_WORK ORDER_. Leave out the pictures and restate every entry word for word.

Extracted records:

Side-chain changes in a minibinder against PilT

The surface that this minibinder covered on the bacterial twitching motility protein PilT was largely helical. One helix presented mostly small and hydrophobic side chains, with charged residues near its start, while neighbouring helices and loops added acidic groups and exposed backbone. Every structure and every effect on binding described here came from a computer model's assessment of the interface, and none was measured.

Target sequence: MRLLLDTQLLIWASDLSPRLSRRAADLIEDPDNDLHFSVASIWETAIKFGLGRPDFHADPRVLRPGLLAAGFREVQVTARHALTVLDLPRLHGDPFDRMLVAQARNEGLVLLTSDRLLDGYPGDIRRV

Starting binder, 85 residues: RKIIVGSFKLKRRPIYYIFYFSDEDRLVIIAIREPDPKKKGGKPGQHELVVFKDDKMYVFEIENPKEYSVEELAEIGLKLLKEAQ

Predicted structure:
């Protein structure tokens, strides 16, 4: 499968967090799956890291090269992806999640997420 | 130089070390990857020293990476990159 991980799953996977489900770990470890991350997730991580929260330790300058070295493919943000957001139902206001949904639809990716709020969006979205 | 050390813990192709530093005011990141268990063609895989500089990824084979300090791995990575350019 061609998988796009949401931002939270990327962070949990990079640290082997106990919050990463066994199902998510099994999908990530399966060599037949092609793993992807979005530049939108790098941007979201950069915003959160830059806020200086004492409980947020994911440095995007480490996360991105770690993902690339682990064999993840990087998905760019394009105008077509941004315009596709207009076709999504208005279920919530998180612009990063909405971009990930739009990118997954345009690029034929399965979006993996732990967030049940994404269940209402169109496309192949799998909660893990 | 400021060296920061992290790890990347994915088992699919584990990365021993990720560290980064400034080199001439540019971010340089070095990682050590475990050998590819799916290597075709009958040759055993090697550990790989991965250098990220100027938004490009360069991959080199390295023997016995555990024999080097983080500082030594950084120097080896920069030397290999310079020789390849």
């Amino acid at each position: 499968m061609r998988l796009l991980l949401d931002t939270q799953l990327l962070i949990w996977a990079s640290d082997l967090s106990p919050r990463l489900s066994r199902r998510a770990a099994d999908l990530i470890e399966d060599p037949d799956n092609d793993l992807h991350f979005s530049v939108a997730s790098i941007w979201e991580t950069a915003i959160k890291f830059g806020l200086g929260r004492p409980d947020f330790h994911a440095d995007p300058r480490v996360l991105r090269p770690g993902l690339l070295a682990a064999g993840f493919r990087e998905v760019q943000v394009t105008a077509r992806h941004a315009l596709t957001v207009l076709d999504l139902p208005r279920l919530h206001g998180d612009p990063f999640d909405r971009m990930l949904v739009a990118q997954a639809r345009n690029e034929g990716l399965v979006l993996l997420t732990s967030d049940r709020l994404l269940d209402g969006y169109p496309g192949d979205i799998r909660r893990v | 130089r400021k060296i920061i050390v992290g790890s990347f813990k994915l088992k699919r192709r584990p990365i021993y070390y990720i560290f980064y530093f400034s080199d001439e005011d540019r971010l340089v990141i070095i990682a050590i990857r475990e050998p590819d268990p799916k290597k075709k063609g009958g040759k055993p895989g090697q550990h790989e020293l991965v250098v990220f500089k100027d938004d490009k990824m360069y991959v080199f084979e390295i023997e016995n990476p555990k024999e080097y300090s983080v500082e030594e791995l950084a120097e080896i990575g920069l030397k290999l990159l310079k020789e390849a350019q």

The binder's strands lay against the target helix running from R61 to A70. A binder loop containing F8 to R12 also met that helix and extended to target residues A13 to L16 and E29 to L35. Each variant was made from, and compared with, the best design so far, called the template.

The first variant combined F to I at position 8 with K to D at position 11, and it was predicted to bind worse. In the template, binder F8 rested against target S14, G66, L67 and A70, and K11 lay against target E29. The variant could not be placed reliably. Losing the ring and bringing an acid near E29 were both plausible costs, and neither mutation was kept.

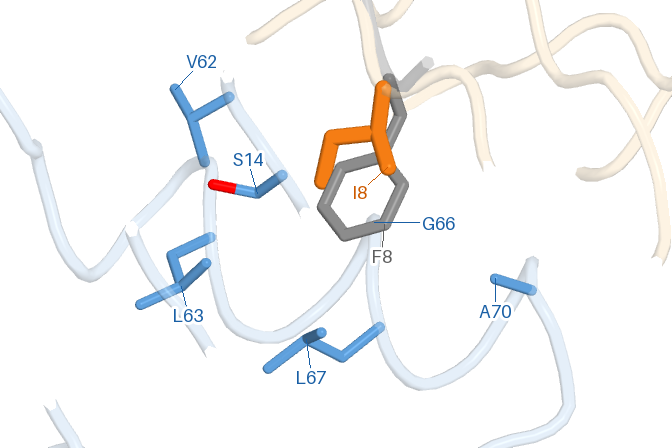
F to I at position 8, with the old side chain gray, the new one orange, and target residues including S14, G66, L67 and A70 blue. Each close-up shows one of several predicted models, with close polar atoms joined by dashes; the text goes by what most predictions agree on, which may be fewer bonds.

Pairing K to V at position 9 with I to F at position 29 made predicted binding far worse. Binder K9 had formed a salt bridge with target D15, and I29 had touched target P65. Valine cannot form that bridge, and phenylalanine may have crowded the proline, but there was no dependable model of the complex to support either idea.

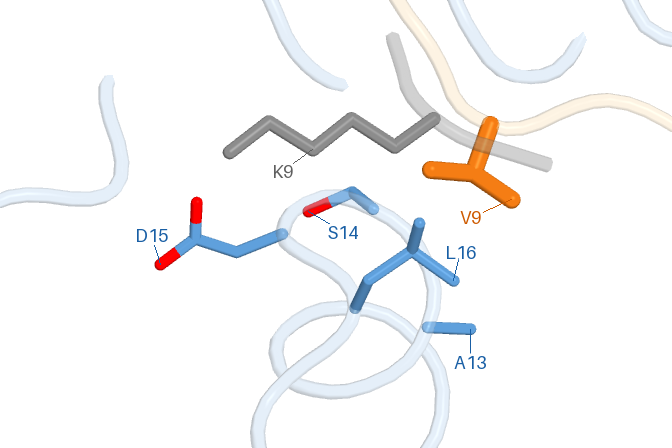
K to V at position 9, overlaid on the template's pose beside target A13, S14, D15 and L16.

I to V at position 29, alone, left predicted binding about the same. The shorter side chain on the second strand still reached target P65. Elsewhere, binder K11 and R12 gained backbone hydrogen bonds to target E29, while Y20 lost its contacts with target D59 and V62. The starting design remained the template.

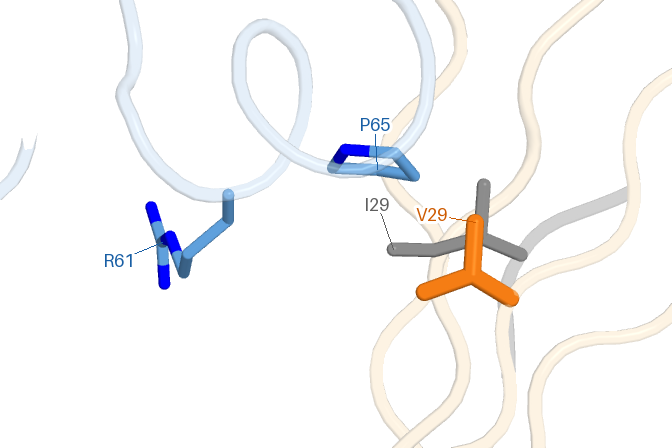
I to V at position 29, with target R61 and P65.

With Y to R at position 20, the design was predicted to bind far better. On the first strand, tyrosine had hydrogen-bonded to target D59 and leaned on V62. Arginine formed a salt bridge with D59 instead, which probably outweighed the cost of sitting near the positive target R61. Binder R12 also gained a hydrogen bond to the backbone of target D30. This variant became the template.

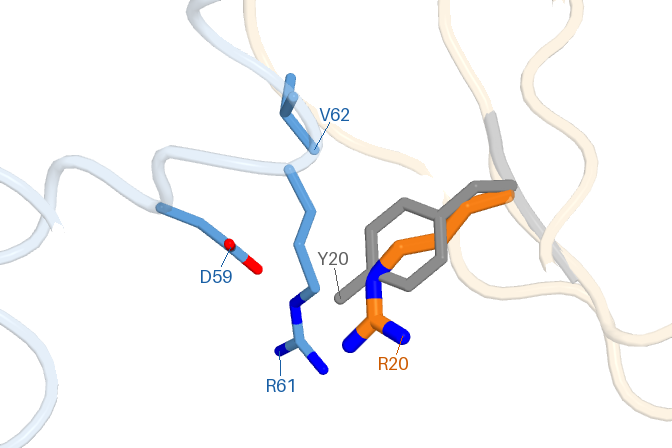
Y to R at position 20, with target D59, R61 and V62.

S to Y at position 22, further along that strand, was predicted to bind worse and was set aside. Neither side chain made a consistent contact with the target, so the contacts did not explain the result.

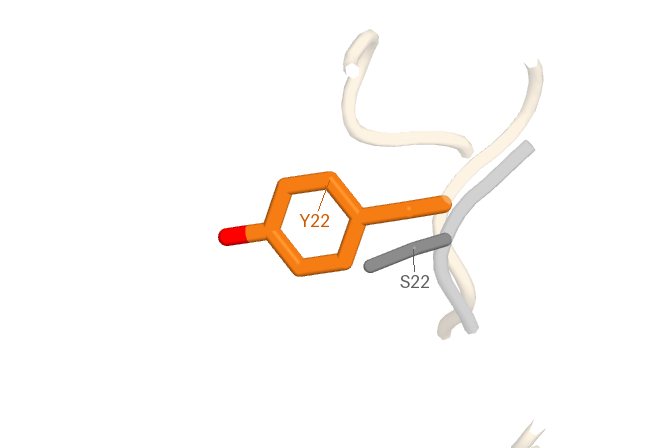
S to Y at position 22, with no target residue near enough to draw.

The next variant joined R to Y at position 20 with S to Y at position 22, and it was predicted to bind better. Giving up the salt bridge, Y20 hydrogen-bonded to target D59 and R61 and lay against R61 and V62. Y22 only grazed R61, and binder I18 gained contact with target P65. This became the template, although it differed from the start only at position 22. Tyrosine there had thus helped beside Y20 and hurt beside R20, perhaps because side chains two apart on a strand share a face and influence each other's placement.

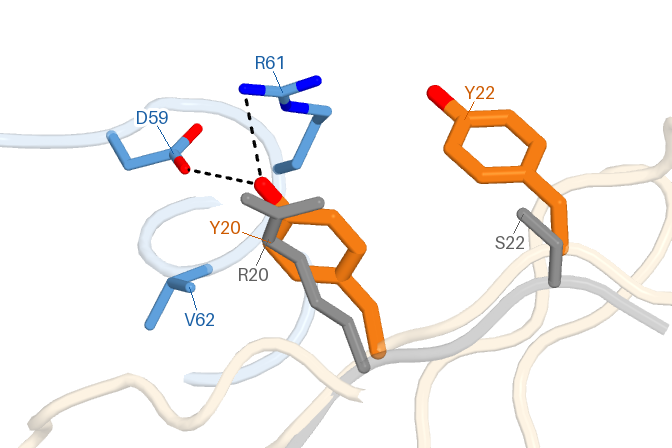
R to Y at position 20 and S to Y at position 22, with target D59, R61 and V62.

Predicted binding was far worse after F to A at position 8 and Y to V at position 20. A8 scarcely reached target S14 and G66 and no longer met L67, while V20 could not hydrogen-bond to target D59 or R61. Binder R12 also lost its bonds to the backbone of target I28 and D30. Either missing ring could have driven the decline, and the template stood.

_COMPLETED TASK_.
Side-chain changes in a minibinder against PilT

The surface that this minibinder covered on the bacterial twitching motility protein PilT was largely helical. One helix presented mostly small and hydrophobic side chains, with charged residues near its start, while neighbouring helices and loops added acidic groups and exposed backbone. Every structure and every effect on binding described here came from a computer model's assessment of the interface, and none was measured.

Target sequence: MRLLLDTQLLIWASDLSPRLSRRAADLIEDPDNDLHFSVASIWETAIKFGLGRPDFHADPRVLRPGLLAAGFREVQVTARHALTVLDLPRLHGDPFDRMLVAQARNEGLVLLTSDRLLDGYPGDIRRV

Starting binder, 85 residues: RKIIVGSFKLKRRPIYYIFYFSDEDRLVIIAIREPDPKKKGGKPGQHELVVFKDDKMYVFEIENPKEYSVEELAEIGLKLLKEAQ

Predicted structure:
């Protein structure tokens, strides 16, 4: 499968967090799956890291090269992806999640997420 | 130089070390990857020293990476990159 991980799953996977489900770990470890991350997730991580929260330790300058070295493919943000957001139902206001949904639809990716709020969006979205 | 050390813990192709530093005011990141268990063609895989500089990824084979300090791995990575350019 061609998988796009949401931002939270990327962070949990990079640290082997106990919050990463066994199902998510099994999908990530399966060599037949092609793993992807979005530049939108790098941007979201950069915003959160830059806020200086004492409980947020994911440095995007480490996360991105770690993902690339682990064999993840990087998905760019394009105008077509941004315009596709207009076709999504208005279920919530998180612009990063909405971009990930739009990118997954345009690029034929399965979006993996732990967030049940994404269940209402169109496309192949799998909660893990 | 400021060296920061992290790890990347994915088992699919584990990365021993990720560290980064400034080199001439540019971010340089070095990682050590475990050998590819799916290597075709009958040759055993090697550990790989991965250098990220100027938004490009360069991959080199390295023997016995555990024999080097983080500082030594950084120097080896920069030397290999310079020789390849």
């Amino acid at each position: 499968m061609r998988l796009l991980l949401d931002t939270q799953l990327l962070i949990w996977a990079s640290d082997l967090s106990p919050r990463l489900s066994r199902r998510a770990a099994d999908l990530i470890e399966d060599p037949d799956n092609d793993l992807h991350f979005s530049v939108a997730s790098i941007w979201e991580t950069a915003i959160k890291f830059g806020l200086g929260r004492p409980d947020f330790h994911a440095d995007p300058r480490v996360l991105r090269p770690g993902l690339l070295a682990a064999g993840f493919r990087e998905v760019q943000v394009t105008a077509r992806h941004a315009l596709t957001v207009l076709d999504l139902p208005r279920l919530h206001g998180d612009p990063f999640d909405r971009m990930l949904v739009a990118q997954a639809r345009n690029e034929g990716l399965v979006l993996l997420t732990s967030d049940r709020l994404l269940d209402g969006y169109p496309g192949d979205i799998r909660r893990v | 130089r400021k060296i920061i050390v992290g790890s990347f813990k994915l088992k699919r192709r584990p990365i021993y070390y990720i560290f980064y530093f400034s080199d001439e005011d540019r971010l340089v990141i070095i990682a050590i990857r475990e050998p590819d268990p799916k290597k075709k063609g009958g040759k055993p895989g090697q550990h790989e020293l991965v250098v990220f500089k100027d938004d490009k990824m360069y991959v080199f084979e390295i023997e016995n990476p555990k024999e080097y300090s983080v500082e030594e791995l950084a120097e080896i990575g920069l030397k290999l990159l310079k020789e390849a350019q």

The binder's strands lay against the target helix running from R61 to A70. A binder loop containing F8 to R12 also met that helix and extended to target residues A13 to L16 and E29 to L35. Each variant was made from, and compared with, the best design so far, called the template.

The first variant combined F to I at position 8 with K to D at position 11, and it was predicted to bind worse. In the template, binder F8 rested against target S14, G66, L67 and A70, and K11 lay against target E29. The variant could not be placed reliably. Losing the ring and bringing an acid near E29 were both plausible costs, and neither mutation was kept.

F to I at position 8, with the old side chain gray, the new one orange, and target residues including S14, G66, L67 and A70 blue. Each close-up shows one of several predicted models, with close polar atoms joined by dashes; the text goes by what most predictions agree on, which may be fewer bonds.

Pairing K to V at position 9 with I to F at position 29 made predicted binding far worse. Binder K9 had formed a salt bridge with target D15, and I29 had touched target P65. Valine cannot form that bridge, and phenylalanine may have crowded the proline, but there was no dependable model of the complex to support either idea.

K to V at position 9, overlaid on the template's pose beside target A13, S14, D15 and L16.

I to V at position 29, alone, left predicted binding about the same. The shorter side chain on the second strand still reached target P65. Elsewhere, binder K11 and R12 gained backbone hydrogen bonds to target E29, while Y20 lost its contacts with target D59 and V62. The starting design remained the template.

I to V at position 29, with target R61 and P65.

With Y to R at position 20, the design was predicted to bind far better. On the first strand, tyrosine had hydrogen-bonded to target D59 and leaned on V62. Arginine formed a salt bridge with D59 instead, which probably outweighed the cost of sitting near the positive target R61. Binder R12 also gained a hydrogen bond to the backbone of target D30. This variant became the template.

Y to R at position 20, with target D59, R61 and V62.

S to Y at position 22, further along that strand, was predicted to bind worse and was set aside. Neither side chain made a consistent contact with the target, so the contacts did not explain the result.

S to Y at position 22, with no target residue near enough to draw.

The next variant joined R to Y at position 20 with S to Y at position 22, and it was predicted to bind better. Giving up the salt bridge, Y20 hydrogen-bonded to target D59 and R61 and lay against R61 and V62. Y22 only grazed R61, and binder I18 gained contact with target P65. This became the template, although it differed from the start only at position 22. Tyrosine there had thus helped beside Y20 and hurt beside R20, perhaps because side chains two apart on a strand share a face and influence each other's placement.

R to Y at position 20 and S to Y at position 22, with target D59, R61 and V62.

Predicted binding was far worse after F to A at position 8 and Y to V at position 20. A8 scarcely reached target S14 and G66 and no longer met L67, while V20 could not hydrogen-bond to target D59 or R61. Binder R12 also lost its bonds to the backbone of target I28 and D30. Either missing ring could have driven the decline, and the template stood.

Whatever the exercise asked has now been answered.